President John Mahama
President John Mahama says he will not declare a return to load shedding despite admitting there are challenges with power supply in the country.
Addressing Muslims on the occasion of Eid al-Fitr, the president attributed the recent power outages to “sabotage in Nigeria” which is preventing the supply of crude oil to power the thermal plants.
The country has relapsed into another power crisis, after few weeks of relief from the four-year-old load shedding regime popularly referred to as dumsor.
The crisis has led to deaths, loss of jobs and collapse of many businesses.
In his state of the nation address in February this year the president announced his government had fixed the power crisis.
“I stood before this very august house and promised to fix the power sector deficit that at the time had become a significant constraint to the economic growth and a destruction to Ghanaians both home and at work.

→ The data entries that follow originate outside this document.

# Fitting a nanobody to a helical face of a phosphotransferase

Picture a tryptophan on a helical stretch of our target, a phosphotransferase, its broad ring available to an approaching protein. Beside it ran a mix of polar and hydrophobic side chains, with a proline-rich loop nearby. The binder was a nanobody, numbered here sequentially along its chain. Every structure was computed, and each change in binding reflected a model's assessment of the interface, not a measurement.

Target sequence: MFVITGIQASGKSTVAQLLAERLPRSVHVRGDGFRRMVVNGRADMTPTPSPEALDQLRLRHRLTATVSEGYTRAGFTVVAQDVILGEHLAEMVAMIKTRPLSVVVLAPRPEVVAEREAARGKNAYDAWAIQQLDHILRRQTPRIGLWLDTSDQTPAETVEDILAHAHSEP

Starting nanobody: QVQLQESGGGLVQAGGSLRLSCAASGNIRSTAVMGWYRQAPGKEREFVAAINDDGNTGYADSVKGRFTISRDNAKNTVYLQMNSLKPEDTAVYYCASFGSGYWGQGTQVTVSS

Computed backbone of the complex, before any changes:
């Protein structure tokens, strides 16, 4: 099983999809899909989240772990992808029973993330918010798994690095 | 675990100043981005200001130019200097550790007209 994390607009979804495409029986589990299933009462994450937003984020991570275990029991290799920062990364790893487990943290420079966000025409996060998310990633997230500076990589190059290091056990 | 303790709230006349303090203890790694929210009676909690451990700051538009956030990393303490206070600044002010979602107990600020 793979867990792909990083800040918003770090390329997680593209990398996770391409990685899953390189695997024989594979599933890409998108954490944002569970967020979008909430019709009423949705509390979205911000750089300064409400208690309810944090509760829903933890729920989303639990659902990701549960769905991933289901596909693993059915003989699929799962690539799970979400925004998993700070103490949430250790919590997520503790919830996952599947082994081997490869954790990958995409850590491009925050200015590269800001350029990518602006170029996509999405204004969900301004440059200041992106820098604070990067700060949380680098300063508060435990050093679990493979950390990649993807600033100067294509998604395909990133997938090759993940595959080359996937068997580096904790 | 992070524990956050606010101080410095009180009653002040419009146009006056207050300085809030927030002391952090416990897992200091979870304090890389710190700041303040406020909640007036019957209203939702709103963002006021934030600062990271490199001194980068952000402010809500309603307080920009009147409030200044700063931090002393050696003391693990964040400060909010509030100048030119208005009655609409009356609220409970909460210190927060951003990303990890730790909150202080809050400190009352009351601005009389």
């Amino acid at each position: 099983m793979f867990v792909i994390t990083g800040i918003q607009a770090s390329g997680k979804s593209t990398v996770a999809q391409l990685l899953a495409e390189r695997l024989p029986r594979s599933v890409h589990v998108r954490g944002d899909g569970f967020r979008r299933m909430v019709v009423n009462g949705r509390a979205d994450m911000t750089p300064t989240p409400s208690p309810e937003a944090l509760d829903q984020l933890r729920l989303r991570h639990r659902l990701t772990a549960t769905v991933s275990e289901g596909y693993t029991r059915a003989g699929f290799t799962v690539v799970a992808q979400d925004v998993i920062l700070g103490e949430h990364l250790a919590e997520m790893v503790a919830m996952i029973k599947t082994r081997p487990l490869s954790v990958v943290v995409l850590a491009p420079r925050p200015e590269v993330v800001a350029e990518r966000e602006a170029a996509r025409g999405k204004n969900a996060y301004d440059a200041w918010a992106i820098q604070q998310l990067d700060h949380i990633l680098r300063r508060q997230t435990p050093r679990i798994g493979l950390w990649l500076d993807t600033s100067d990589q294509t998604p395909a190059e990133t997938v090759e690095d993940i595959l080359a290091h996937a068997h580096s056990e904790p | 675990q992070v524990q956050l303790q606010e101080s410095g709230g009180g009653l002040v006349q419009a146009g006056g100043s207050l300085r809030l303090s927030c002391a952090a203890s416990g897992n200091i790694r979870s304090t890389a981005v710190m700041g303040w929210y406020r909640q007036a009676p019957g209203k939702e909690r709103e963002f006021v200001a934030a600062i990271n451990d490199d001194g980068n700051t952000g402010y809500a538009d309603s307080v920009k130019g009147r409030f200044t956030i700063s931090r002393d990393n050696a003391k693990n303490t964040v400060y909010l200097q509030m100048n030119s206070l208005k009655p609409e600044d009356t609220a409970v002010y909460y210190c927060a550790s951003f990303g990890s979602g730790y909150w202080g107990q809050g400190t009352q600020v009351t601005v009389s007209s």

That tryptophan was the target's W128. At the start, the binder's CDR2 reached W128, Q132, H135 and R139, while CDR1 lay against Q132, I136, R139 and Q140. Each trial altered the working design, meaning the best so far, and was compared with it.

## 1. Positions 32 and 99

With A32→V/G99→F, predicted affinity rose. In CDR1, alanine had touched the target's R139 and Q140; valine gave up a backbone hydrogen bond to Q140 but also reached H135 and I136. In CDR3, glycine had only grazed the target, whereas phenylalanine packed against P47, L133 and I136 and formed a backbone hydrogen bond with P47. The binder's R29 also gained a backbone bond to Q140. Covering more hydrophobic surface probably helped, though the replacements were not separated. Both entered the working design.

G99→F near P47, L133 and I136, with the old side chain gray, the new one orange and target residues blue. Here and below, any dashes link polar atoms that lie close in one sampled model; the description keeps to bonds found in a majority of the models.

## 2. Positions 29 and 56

“This was a time of considerable national anxiety. The deficit brought about a severe power rationing and I was very much concerned. Ghanaians had to sleep in darkness or spend money to fuel generators. Businesses faced challenges, and I expressed my full regret to the nation and I took full responsibility as President and leader of this nation and commander in Chief.
He said although getting through the task was not easy, the hard work has paid off and this has “made us achieve the fastest mobilization of emergency power in the history of Ghana.”
Barely four months after his declaration the country has slid back into power crisis with a little over 240 megawatts of power shed every day.
Many Ghanaians have been frustrated by the turn of events.
But speaking to Muslims at the Independence Square on Wednesday, the president said the country is facing some challenges with crude oil supply which has culminated into erratic power supply.
He was quick to add though that his government will not declare a load shedding regime just yet because the government is working feverishly to resolve the crisis.
“We have recently suffered some generational problems. Because of sabotage in Nigeria on the terminals, crude oil we ordered from Nigeria has not arrived and so it has created some generational problems for us.
“I have asked the Bulk Oil Storage company to start storing at least one month of light crude oil supply for Ghana so that in the event anything happens at the supply end in Nigeria we are not affected the way we are affected.
“We are not declaring load shedding. I believe things will normalise,” he said.
Commenting on the recent challenges with the electricity billing, the president said there has been a “realignment of the billing system” and the bills have been made more transparent than they were before.
Muslims all over the world are celebrating Eid al-fitr after one month of fasting and prayer session. Eid al-Fitr means “festival of breaking the fast” and is a religious holiday celebrated by Muslims the world over. The days signals the end of Islam’s holiest month of Ramadan.
In Ghana, Muslims converged at the Independence Square to offer prayers after which they will make merry.